Thursday, March 15, 2012
“My God, my God, why have you forsaken me?”
This question -- recorded in Matthew 27:46 and Mark 15:34 -- is one of the classic “Seven Sayings from the Cross.” Believers have puzzled over this particular “saying” more than all the others combined. “How could God forsake God?” they ask. An acquaintance of mine contends these words prove the Jehovah’s Witness belief that Jesus was not God.
Three things distinguish this “saying” from the other six “sayings from the cross.” This is the only one reported by more than one Gospel. It is the only one of the seven “sayings” framed as a question, and it is the only one that is an Old Testament quotation.
That final point may be crucial to understanding why Jesus cried, “My God, my God, why have you forsaken me?” Were these words an agonized cry reflecting personal suffering? Or, was Jesus trying to communicate something else?

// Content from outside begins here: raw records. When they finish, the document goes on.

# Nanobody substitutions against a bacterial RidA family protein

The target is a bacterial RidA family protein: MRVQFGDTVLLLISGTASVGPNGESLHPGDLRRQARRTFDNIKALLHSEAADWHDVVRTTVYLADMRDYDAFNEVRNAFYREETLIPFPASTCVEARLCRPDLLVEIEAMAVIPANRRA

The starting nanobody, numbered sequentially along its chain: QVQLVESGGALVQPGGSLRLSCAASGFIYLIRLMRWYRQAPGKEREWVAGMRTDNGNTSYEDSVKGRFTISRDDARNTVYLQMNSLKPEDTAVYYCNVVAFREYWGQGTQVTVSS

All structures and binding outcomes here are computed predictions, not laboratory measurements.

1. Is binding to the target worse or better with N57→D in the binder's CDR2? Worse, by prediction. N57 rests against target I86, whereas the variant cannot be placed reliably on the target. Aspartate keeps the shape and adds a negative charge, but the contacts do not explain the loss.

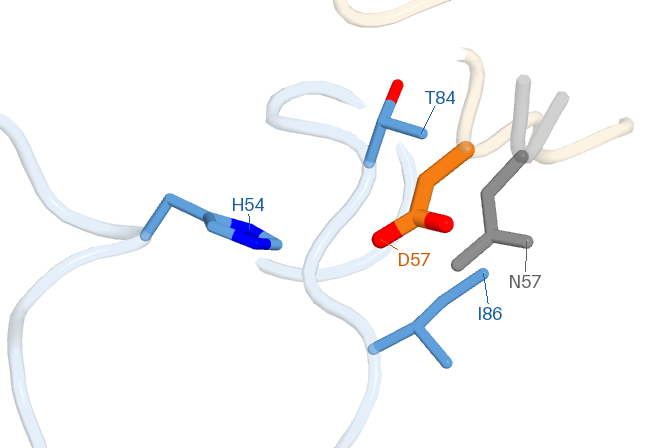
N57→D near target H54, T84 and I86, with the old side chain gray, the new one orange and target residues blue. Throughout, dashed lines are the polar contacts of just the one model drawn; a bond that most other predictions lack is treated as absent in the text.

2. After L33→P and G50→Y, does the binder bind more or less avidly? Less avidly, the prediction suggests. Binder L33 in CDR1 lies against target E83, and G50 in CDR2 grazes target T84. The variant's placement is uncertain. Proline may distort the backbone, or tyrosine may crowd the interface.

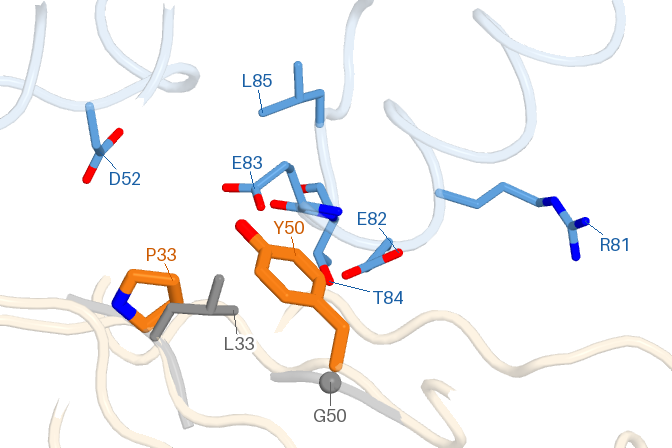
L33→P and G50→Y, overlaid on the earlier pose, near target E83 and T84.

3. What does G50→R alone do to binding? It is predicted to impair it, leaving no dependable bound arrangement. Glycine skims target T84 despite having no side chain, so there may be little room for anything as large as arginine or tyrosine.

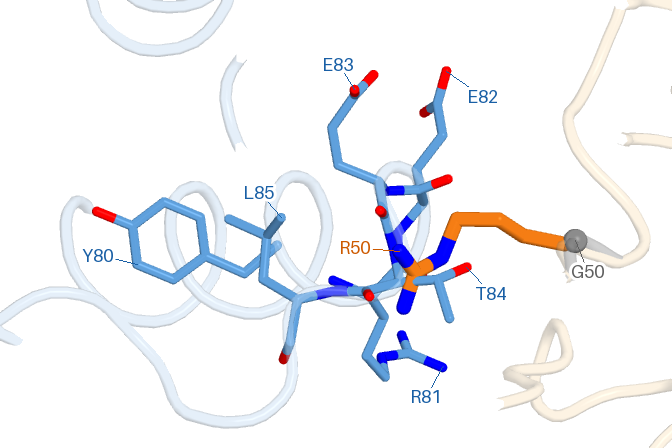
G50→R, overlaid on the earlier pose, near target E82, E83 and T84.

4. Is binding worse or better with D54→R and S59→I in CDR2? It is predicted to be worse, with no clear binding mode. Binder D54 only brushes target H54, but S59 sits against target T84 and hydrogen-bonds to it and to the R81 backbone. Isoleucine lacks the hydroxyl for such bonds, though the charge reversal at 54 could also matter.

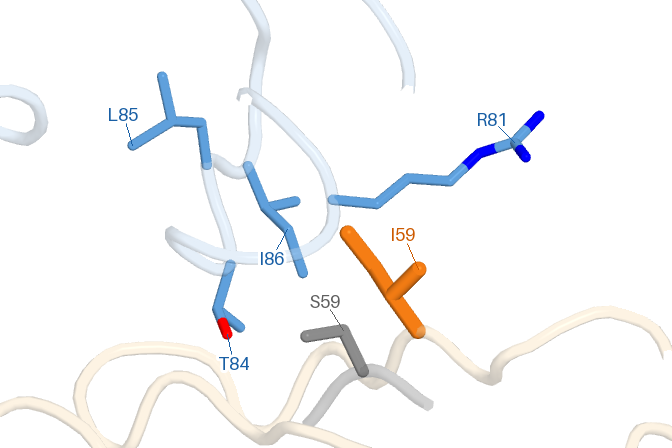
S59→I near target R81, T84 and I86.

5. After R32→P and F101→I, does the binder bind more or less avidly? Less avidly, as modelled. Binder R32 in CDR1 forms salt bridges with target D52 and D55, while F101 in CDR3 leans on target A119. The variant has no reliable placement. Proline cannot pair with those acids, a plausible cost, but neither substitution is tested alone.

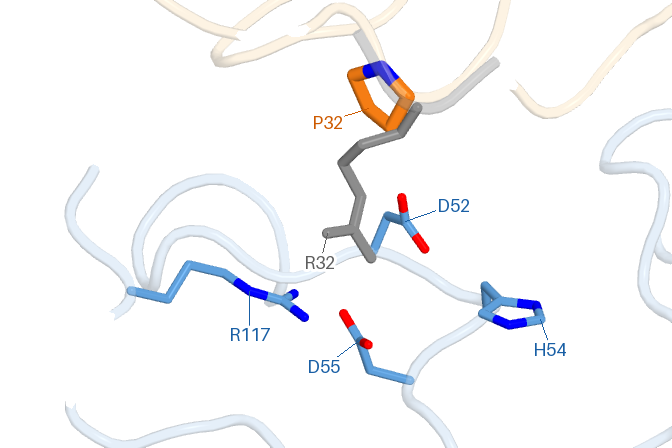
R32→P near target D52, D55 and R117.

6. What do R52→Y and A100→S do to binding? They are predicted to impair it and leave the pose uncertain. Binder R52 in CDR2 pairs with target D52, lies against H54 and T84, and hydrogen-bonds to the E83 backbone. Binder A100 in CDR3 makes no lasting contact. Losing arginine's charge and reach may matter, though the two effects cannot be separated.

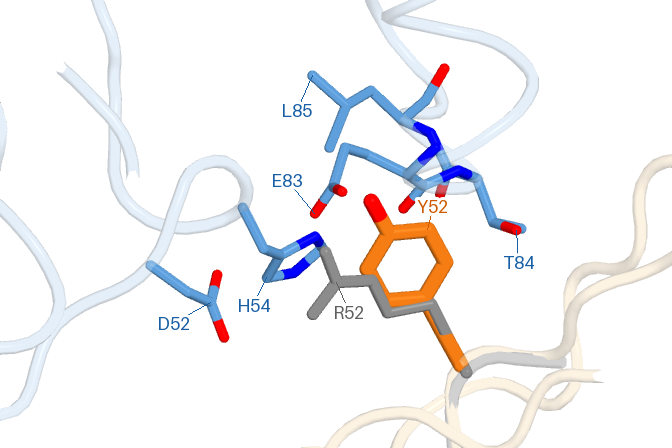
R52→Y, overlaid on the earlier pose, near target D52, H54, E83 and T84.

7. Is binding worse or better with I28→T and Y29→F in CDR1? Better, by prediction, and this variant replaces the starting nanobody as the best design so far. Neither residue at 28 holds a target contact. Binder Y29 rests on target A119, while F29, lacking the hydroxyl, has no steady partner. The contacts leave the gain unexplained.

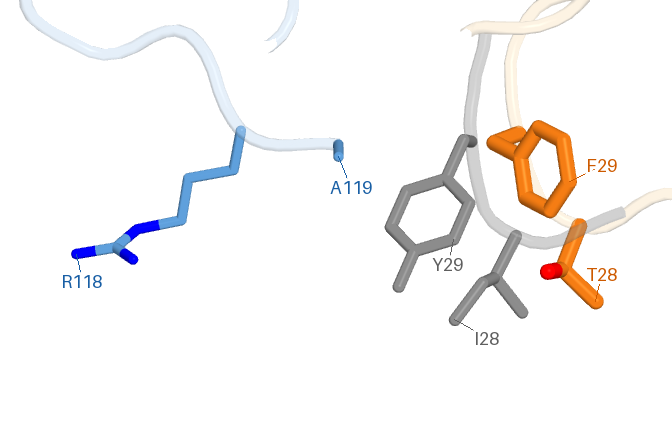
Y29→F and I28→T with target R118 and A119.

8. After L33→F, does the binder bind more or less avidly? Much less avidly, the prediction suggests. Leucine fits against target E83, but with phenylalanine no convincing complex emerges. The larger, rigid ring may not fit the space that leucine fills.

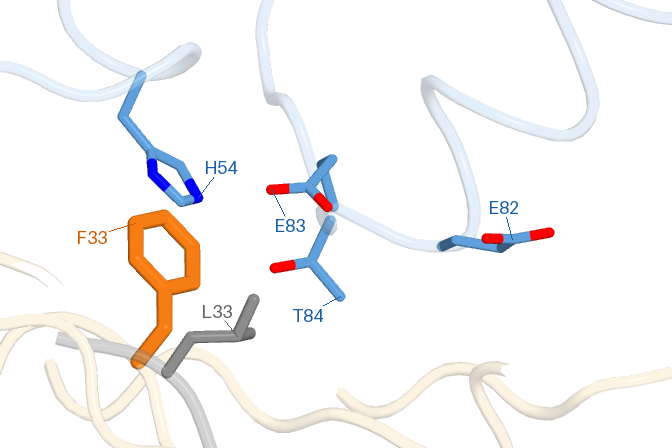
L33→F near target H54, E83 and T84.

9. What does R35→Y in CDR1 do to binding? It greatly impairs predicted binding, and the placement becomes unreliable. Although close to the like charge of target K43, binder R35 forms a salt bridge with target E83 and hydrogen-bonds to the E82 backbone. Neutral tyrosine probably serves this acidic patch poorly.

Bible scholars plead with us to read Bible verses in their larger context. Let’s do that with this “saying from the cross.” Those words come from the Hebrew songbook where they are the opening of Psalm 22. Following that opening question, Psalm 22 builds toward a climax which had the ancient Israelites singing:
“All the ends of the earth will remember and turn to the Lord,
and all the families of the nations will bow down before Him,
for dominion belongs to the Lord
and he rules over the nations . . .
Future generations will be told about the Lord,
They will proclaim his righteousness
to a people yet unborn.” (Psalm 22:27, 30b-31)
Is concern about the impact of this “saying from the cross” on our belief that God is Triune (one God in three persons) making us overlook the reason Jesus quoted Psalm 22? Death was staring Him in the face. At that point, He could not have sung or quoted an entire Psalm. Is it possible Jesus managed to cry out the first line of Psalm 22 hoping that, in their minds, spectators would go all the way through the Psalm (as, indeed, we often do when we hear a phrase from a well-known song)?
Was it Jesus’ wish on the day of His crucifixion to emphasize Psalm 22's predictions about the ends of the earth remembering and turning to the Lord? Is this “saying from the cross” a declaration that God’s righteousness was going to be proclaimed to people yet unborn? Parenthetically, the JESUS Film showings now being done in villages worldwide come to mind.
A good case can be made that in those moments before His death, Jesus was pointing to the prophecies at the end of Psalm 22. For the spectators that day on Calvary (as well as for all those who would read the Gospels in future years) this “saying from the cross” could be considered a preview of the Great Commission (Matthew 28:19-20) which Jesus would give to His followers after His resurrection and just before His ascension.